Talbot shut his eyes. How long would it have taken him to pursue Dracula’s scent? To kill that poor woman whom Willis had been asking about? To reach the cove? These were things he’d never had to consider before. “Yes, that’s probably right,” he said, opening his eyes. “An hour.”

“Then the moon would have been in the southeastern sky. I’m a recreational pilot, Mr. Talbot. If Dracula went by boat and was heading south, then he was almost certainly making for the Florida Keys or the Morgan Islands.”

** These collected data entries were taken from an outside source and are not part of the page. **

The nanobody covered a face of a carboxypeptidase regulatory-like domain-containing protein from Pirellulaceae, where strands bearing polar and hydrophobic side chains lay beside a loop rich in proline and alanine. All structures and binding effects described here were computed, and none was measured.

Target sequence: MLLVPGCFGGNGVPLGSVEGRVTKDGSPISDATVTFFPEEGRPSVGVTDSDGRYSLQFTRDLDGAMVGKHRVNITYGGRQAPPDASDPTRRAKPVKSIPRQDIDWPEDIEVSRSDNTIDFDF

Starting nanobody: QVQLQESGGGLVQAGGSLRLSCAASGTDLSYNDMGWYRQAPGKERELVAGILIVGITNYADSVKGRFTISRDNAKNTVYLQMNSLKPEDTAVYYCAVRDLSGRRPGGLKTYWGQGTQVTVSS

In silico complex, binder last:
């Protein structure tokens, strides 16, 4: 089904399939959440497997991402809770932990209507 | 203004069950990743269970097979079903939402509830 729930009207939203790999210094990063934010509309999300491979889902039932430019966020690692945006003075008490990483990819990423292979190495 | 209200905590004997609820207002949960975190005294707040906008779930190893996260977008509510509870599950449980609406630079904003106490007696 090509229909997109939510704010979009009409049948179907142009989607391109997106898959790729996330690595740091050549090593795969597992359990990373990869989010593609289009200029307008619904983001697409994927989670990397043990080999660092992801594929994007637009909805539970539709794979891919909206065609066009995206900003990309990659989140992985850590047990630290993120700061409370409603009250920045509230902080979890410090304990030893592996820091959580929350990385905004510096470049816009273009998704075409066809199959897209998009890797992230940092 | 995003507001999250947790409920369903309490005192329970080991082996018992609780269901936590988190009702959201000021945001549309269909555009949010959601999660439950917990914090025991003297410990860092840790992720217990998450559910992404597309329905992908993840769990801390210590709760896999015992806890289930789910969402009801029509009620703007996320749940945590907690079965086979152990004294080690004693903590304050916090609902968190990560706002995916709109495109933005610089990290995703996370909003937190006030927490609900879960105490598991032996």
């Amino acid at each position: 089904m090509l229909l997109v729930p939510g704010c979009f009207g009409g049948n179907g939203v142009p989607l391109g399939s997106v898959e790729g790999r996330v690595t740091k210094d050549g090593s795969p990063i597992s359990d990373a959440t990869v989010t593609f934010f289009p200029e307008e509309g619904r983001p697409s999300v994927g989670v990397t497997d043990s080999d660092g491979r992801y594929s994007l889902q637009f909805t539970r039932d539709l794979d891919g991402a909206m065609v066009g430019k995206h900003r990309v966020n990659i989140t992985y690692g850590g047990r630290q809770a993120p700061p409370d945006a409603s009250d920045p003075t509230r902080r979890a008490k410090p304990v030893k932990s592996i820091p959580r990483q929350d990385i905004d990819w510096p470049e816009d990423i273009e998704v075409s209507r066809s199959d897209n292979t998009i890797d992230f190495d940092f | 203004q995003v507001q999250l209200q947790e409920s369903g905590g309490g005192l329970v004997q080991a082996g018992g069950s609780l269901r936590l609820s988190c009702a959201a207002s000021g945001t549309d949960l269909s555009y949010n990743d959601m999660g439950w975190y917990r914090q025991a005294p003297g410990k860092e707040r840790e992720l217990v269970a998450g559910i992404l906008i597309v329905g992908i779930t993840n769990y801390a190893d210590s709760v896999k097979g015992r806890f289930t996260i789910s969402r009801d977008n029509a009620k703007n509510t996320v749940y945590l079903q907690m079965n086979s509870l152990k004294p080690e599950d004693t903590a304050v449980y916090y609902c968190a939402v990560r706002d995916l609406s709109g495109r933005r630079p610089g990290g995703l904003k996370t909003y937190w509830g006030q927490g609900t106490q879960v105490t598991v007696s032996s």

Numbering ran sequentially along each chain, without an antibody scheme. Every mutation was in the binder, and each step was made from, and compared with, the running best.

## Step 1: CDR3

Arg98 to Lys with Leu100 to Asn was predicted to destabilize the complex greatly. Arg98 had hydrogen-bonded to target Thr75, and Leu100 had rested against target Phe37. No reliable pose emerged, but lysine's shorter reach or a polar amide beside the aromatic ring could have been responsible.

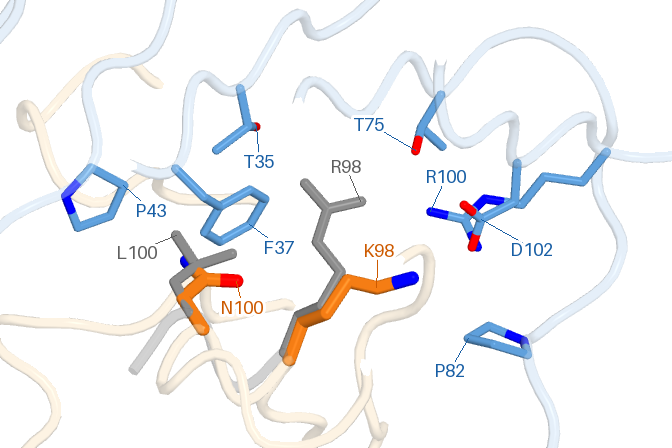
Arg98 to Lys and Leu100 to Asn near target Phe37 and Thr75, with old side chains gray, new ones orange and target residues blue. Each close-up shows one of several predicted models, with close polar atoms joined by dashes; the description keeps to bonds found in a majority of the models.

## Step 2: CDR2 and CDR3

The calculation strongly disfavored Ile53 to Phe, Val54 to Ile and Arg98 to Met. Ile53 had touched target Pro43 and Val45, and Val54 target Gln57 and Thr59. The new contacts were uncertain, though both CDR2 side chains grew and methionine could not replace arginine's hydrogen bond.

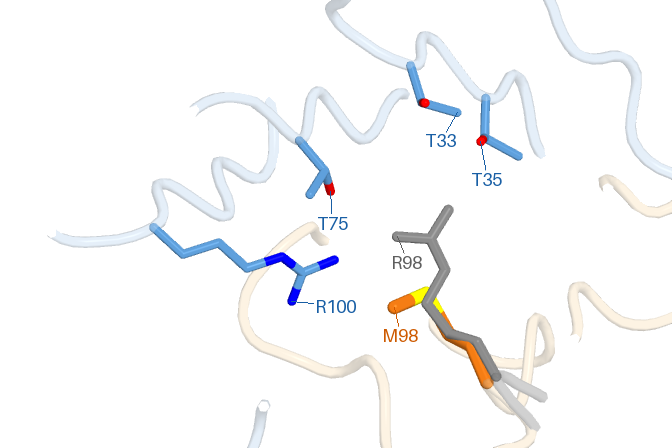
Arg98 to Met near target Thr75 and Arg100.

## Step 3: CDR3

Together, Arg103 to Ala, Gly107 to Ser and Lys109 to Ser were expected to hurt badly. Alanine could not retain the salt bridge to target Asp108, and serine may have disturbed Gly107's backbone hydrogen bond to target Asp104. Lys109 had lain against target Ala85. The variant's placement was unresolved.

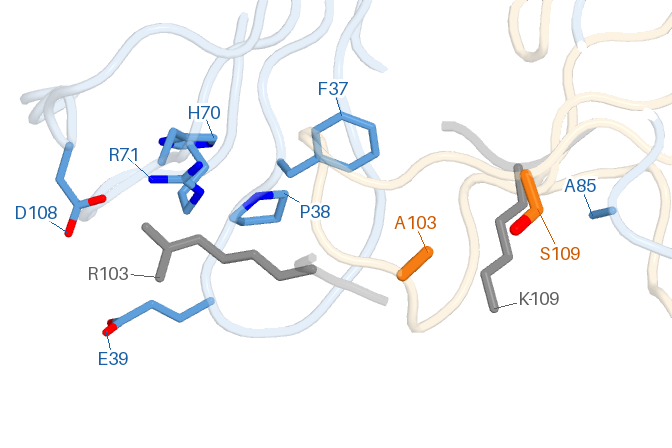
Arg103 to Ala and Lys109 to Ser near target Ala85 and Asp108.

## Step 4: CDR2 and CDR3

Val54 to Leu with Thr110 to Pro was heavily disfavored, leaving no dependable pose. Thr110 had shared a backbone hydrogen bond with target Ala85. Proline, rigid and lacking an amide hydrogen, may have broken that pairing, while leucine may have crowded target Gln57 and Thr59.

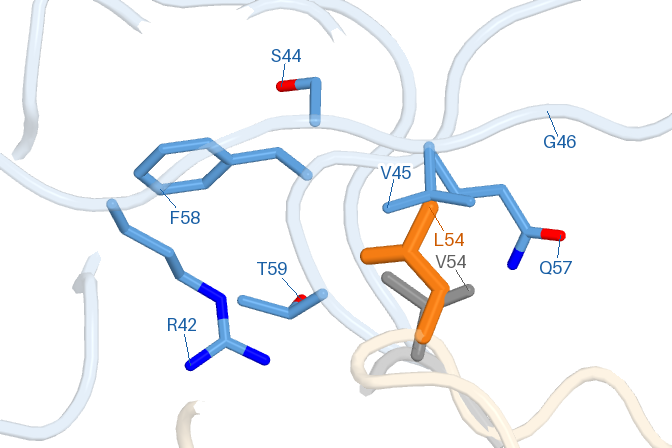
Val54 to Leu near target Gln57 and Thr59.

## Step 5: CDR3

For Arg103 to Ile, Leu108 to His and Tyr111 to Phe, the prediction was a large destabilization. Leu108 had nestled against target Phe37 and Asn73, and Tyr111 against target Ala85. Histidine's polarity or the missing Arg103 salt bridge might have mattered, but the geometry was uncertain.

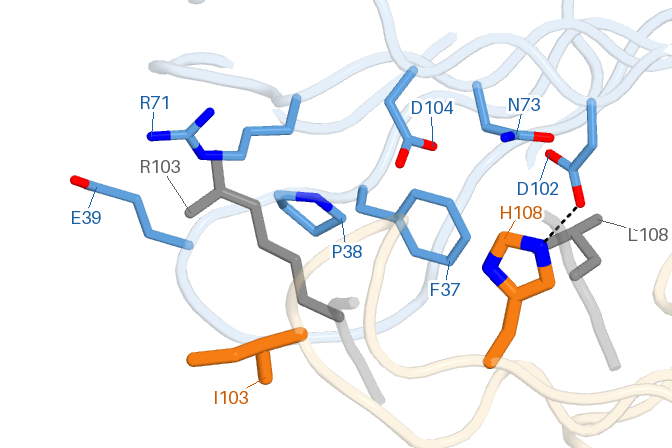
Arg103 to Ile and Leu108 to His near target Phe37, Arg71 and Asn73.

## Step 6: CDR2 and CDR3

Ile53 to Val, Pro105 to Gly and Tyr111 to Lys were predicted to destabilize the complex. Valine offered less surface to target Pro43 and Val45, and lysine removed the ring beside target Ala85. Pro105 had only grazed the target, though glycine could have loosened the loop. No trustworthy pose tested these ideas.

Talbot rose from his lethargic state. “The Morgan Islands—of course!”

“You’ve heard of them?”

“Yes,” he said. “I read about them when I was trying to determine where Dracula might have headed after leaving Europe. I remember thinking then that the islands would be a perfect place for him to hide.”

“How so?”

“They were an old pirate haunt where the natives still believed in voodoo and other black arts. When Count Dracula lived in Transylvania, he ruled by fear. A land already rich in supernatural lore would have received him without a struggle.” Talbot nodded with sudden understanding. “It makes sense, Mr. Stevenson. When I fought Dracula fifty years ago he escaped without the Monster. But time means nothing to a vampire. He simply went to the Morgan Islands to wait for the Monster to reappear.” Talbot looked at the door. There was a clock in a cage above it. “Mr. Stevenson, Count Dracula cannot bear the sunlight or any other symbol of purity. During the day he must rest in a coffin lined with the soil of his native land. At such times he’s helpless.”

“I see,” Stevenson said. “So if I went there and tried to reach Dr. Cooke while the sun was up—”

“Count Dracula couldn’t stop you. But it would have to be done today.”